Normally you can hook this into your web-service framework as a middle ware function, like:

    /// in you API setup, note this will different depending on your framework
    RequestHandler.AddHandler(PerfMiddleWare);
    /// somewhere further down
    void PerfMiddleWare(Handler next, Request request, Response response) {
        double tStartInSeconds = Now();
        Next();
        double tDurationSec = Now() - tStartInSeconds();
        PerformanceLog.Write(DateTime(), URL, "FunctionToBeMeasured", tDurationSec, "TheDomain",request.UserAgent, request.URL);
    }

#Where/When to measure You need several types of measurements, under various conditions. For example:

  • Ideal conditions, single user - no server load
  • Medium conditions, with an average load on the server
  • Extreme conditions, with high load on the server

Besides this you need a few measurements per function to get your averages in order. Depending on your environment there are several tools out there to generate load. Use them! There are also databases you can use to store your load-reports in.

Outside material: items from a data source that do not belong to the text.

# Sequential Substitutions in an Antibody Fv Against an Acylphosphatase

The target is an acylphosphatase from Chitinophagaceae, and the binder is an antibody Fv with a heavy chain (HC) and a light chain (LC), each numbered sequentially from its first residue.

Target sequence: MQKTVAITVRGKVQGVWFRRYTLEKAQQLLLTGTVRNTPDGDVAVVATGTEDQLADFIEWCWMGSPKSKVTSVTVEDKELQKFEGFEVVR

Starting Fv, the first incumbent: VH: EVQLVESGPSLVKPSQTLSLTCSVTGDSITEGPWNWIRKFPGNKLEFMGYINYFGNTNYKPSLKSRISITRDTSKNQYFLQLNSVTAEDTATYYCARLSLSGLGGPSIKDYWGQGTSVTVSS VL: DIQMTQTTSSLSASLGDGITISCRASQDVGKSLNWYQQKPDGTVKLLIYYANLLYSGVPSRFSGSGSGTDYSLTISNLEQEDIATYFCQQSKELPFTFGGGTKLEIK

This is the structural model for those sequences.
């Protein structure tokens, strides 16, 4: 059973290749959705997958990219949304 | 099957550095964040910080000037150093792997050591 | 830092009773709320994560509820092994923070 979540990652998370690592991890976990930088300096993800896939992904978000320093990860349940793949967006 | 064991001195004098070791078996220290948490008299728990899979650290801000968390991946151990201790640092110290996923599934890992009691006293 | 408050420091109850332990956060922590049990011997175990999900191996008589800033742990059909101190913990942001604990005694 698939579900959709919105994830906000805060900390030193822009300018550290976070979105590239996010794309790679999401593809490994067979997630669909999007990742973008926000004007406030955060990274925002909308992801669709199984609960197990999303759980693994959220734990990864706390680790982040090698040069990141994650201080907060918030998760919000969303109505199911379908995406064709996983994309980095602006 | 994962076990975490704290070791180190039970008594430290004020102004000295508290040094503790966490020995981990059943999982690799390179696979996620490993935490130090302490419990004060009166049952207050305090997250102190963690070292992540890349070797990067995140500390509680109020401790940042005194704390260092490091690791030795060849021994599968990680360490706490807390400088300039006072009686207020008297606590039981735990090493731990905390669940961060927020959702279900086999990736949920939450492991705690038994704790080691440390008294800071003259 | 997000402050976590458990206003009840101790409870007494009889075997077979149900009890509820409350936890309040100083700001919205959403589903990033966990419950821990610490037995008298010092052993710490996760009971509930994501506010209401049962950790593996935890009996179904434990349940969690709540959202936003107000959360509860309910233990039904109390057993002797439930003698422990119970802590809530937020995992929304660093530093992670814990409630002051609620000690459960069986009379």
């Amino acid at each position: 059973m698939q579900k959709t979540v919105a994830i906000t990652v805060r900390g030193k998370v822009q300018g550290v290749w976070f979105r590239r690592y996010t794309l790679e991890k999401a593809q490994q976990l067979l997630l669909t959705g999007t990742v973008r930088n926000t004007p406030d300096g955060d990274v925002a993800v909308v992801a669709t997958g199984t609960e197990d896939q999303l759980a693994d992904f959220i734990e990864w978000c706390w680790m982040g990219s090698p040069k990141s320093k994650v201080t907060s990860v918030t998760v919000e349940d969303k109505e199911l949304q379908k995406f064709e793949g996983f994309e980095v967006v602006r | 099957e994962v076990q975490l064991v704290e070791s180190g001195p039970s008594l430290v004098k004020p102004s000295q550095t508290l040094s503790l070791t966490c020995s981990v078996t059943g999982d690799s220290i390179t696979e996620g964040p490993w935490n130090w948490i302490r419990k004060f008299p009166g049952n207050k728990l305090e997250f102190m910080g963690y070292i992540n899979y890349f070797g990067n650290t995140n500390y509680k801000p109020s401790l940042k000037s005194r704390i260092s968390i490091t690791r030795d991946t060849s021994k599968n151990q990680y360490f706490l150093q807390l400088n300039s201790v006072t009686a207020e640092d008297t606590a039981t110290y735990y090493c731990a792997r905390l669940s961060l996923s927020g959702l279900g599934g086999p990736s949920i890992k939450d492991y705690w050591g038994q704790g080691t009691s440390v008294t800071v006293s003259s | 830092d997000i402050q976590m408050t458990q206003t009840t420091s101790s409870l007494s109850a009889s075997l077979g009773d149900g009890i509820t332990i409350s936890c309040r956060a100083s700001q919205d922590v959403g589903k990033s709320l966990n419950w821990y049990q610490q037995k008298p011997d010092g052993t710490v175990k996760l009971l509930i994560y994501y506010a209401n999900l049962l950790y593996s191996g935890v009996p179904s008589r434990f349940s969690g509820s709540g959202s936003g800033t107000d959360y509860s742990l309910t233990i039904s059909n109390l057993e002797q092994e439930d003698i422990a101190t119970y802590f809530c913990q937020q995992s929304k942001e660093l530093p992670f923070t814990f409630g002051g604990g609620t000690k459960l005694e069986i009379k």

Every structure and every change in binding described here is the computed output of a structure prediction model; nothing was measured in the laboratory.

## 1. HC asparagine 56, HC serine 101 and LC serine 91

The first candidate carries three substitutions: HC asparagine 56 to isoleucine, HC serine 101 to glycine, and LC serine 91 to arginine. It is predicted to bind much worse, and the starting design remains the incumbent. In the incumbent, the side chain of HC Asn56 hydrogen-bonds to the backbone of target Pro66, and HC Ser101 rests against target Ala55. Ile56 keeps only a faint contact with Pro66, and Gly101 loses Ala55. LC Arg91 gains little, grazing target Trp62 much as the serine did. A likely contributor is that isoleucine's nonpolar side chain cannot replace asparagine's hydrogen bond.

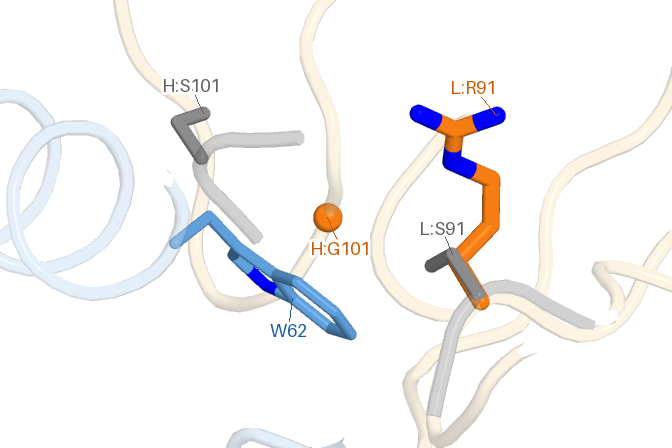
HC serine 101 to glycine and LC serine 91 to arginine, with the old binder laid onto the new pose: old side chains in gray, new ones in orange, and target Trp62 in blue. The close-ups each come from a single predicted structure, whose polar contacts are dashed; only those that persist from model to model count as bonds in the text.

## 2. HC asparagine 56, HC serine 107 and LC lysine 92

##My setup The setup I am usually running for smaller projects just reuses basic open source tools. My server code spits out a line of performance data to a stream. In simple cases I link this stream to a file which I consume with tail reader in Node-RED (https://nodered.org/), which is then transformed and written to InfluxDB. The transformation is just a data type transformation and some InfluxDB (https://www.influxdata.com) specific things which in order to tag data properly and then presenting the data with help of Grafana (https://grafana.com/).

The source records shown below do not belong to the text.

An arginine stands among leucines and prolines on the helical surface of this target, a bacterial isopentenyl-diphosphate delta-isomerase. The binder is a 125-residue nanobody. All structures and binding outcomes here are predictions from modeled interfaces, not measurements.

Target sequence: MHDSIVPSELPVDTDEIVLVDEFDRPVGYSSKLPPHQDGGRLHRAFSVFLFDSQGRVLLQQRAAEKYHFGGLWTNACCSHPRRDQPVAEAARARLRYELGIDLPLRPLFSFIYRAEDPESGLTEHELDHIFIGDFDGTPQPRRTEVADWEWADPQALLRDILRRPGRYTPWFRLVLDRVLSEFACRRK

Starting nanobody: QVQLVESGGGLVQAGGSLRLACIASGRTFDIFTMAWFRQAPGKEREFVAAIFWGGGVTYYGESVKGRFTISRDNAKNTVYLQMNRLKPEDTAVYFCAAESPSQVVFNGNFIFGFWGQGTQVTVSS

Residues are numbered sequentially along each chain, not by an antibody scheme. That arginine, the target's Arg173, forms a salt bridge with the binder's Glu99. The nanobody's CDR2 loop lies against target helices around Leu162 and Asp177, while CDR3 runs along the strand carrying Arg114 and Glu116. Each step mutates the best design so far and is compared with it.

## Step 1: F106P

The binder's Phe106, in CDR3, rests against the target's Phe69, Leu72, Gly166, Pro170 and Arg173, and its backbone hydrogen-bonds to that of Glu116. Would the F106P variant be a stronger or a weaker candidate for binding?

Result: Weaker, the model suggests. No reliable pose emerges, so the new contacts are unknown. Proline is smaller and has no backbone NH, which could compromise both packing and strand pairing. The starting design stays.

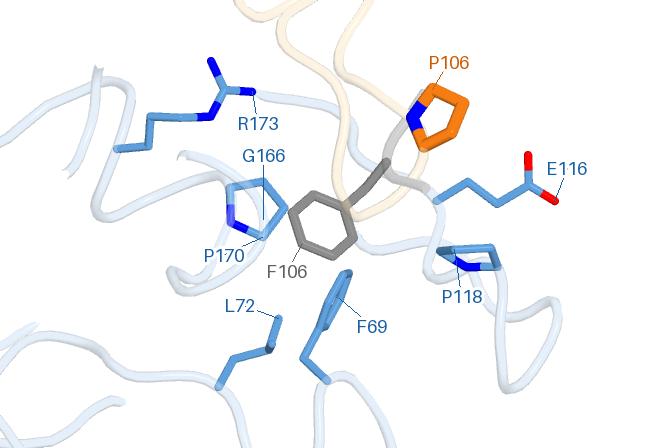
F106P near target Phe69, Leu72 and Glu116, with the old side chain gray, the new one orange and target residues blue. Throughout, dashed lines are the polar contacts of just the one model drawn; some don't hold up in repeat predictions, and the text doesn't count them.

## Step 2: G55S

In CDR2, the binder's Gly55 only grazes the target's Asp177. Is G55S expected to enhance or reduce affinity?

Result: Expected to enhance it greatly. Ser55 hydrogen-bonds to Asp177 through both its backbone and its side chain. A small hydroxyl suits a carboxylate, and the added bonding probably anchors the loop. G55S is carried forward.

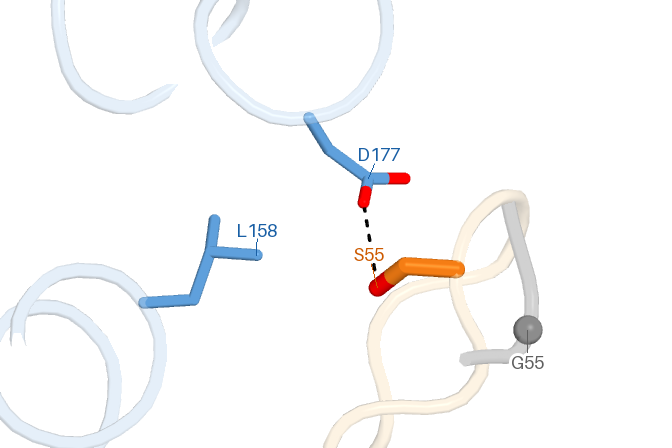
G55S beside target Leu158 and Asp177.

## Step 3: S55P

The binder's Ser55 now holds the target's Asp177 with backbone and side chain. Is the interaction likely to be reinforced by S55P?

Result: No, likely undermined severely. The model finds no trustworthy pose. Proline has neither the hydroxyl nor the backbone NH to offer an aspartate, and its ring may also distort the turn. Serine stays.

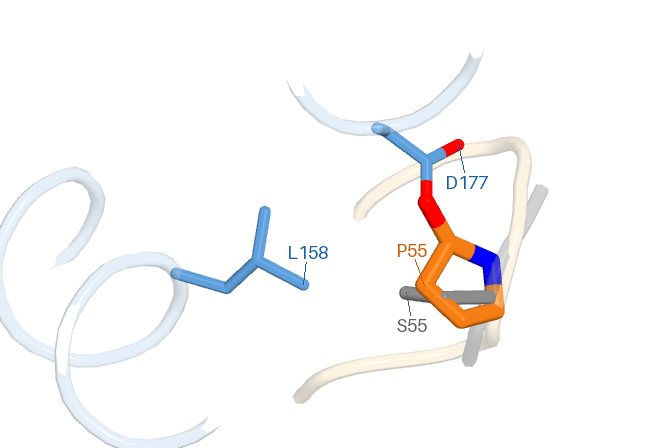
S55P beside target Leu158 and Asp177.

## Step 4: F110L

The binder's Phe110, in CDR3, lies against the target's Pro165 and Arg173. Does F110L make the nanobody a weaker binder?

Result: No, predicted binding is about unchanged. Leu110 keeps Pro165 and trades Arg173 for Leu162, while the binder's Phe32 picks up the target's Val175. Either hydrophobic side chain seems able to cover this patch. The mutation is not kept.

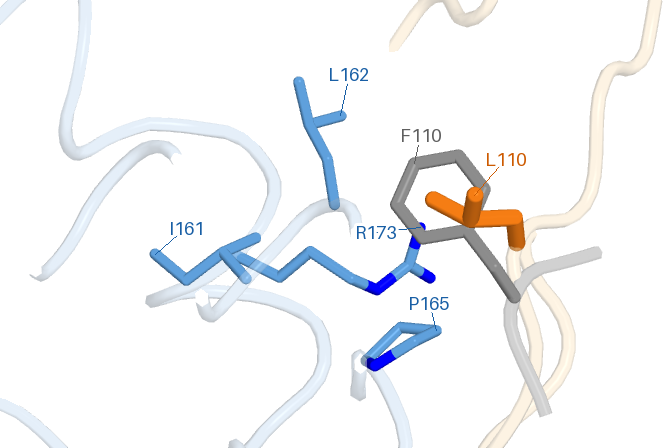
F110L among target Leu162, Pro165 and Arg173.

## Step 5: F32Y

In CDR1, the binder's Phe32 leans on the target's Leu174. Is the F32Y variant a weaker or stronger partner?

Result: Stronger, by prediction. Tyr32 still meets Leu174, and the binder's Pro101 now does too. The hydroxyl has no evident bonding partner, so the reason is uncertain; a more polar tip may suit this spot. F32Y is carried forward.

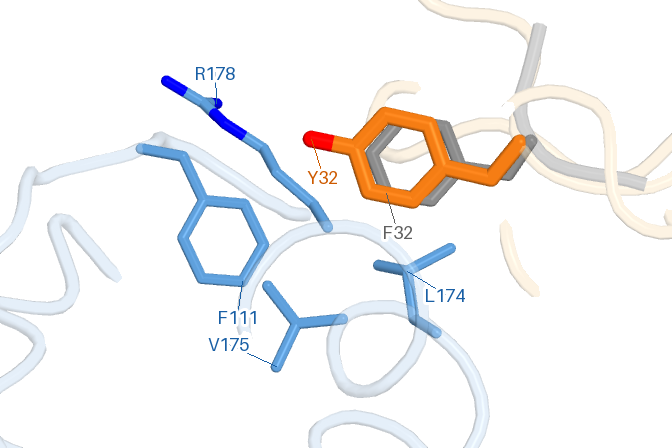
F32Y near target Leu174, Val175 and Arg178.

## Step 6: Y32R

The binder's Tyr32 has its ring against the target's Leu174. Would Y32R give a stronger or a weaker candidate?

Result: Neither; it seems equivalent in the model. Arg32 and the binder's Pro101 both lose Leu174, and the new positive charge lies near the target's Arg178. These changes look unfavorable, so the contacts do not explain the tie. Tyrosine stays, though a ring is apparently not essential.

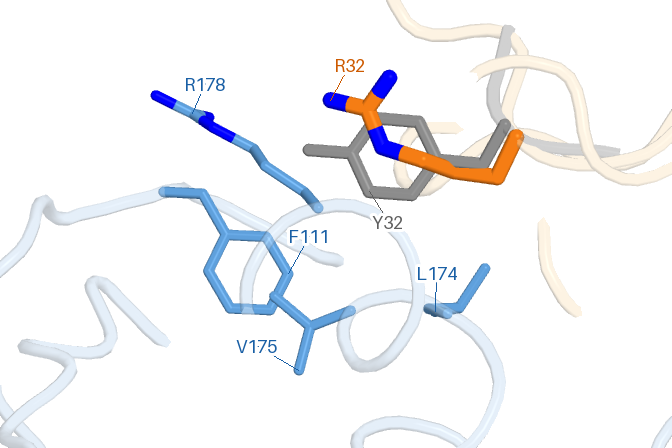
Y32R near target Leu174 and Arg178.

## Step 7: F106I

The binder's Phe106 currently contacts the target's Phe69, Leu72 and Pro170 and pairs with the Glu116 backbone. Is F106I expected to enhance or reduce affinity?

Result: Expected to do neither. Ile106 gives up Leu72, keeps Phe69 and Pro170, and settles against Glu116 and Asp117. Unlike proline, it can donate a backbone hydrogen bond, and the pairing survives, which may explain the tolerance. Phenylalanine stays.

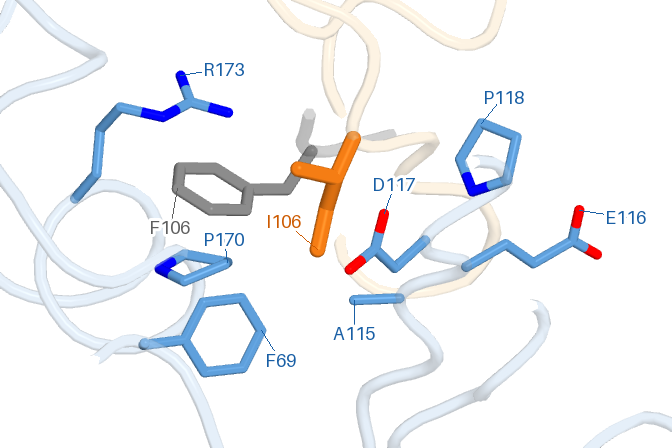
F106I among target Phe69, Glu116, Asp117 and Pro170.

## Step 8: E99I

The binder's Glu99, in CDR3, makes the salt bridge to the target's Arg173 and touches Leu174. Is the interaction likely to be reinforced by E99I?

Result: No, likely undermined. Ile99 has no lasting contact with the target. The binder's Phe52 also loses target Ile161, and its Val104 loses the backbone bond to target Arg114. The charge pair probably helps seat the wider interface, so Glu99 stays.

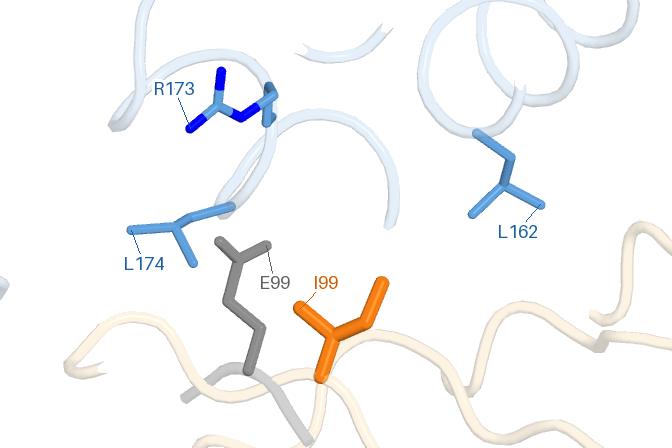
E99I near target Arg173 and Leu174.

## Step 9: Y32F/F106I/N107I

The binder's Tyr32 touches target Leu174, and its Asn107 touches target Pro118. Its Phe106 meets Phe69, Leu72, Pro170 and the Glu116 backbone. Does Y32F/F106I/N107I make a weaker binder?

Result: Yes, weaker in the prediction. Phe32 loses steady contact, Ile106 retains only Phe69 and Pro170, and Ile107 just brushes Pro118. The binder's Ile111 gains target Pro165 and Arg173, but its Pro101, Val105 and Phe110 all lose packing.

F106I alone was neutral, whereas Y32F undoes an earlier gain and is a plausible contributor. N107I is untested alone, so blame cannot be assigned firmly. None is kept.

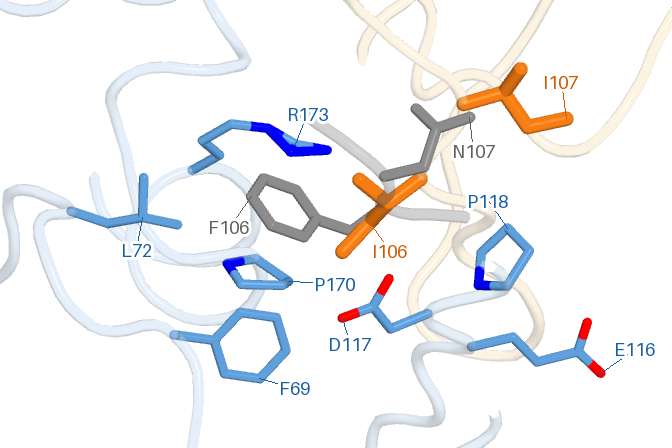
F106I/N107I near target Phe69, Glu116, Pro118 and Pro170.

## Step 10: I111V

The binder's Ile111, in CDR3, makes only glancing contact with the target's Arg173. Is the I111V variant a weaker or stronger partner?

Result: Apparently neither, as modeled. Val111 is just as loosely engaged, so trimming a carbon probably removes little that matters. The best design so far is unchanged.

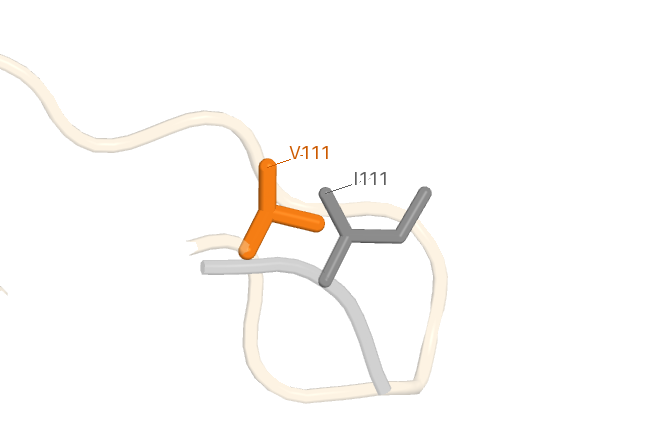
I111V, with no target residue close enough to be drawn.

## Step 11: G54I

  • server -> performance file
  • Node RED
    • tail reader (performance file) -> transform
    • transform -> InfluxDB
  • Grafana

The output from the server is one json object per request, making it easy to consume for further processing.

{
   "@timestamp":"2019-06-06T13:35:21Z",
   "@version":"1",
   "Fields":{
      "useragent":"Mozilla/5.0 (iPhone; CPU iPhone OS 12_2 like Mac OS X) AppleWebKit/605.1.15 (KHTML, like Gecko) Version/12.1 Mobile/15E148 Safari/604.1",
      "requesturi":"/api/v1/resource/getLocalizationData/en",
      "host":"192.168.1.8:3050",
      "version":"v1",
      "domain":"resource",
      "api":"getLocalizationData",
      "method":"GET",
      "statusCode":200,
      "handlermethod":"domain.com/api.getLocalizationDataHandler",
      "handlererror":"",
      "timesec":0.002262491
   }
}

The Node-RED flow is very simple: Node-RED Flow

One of the dashboards in grafana shows the function cost, it looks like: nagini function cost

Interestingly enough the one function which has the highest server latency is the getProfilePicture function. This is interesting because it just serves a file based on a user-id. Turns out that the energy saving on this particular server would put the harddrive to sleep quite fast and thus every now and then causing very long response time for the server. This is what I would call a false indicator - my software was actually working but the environment was not trimmed.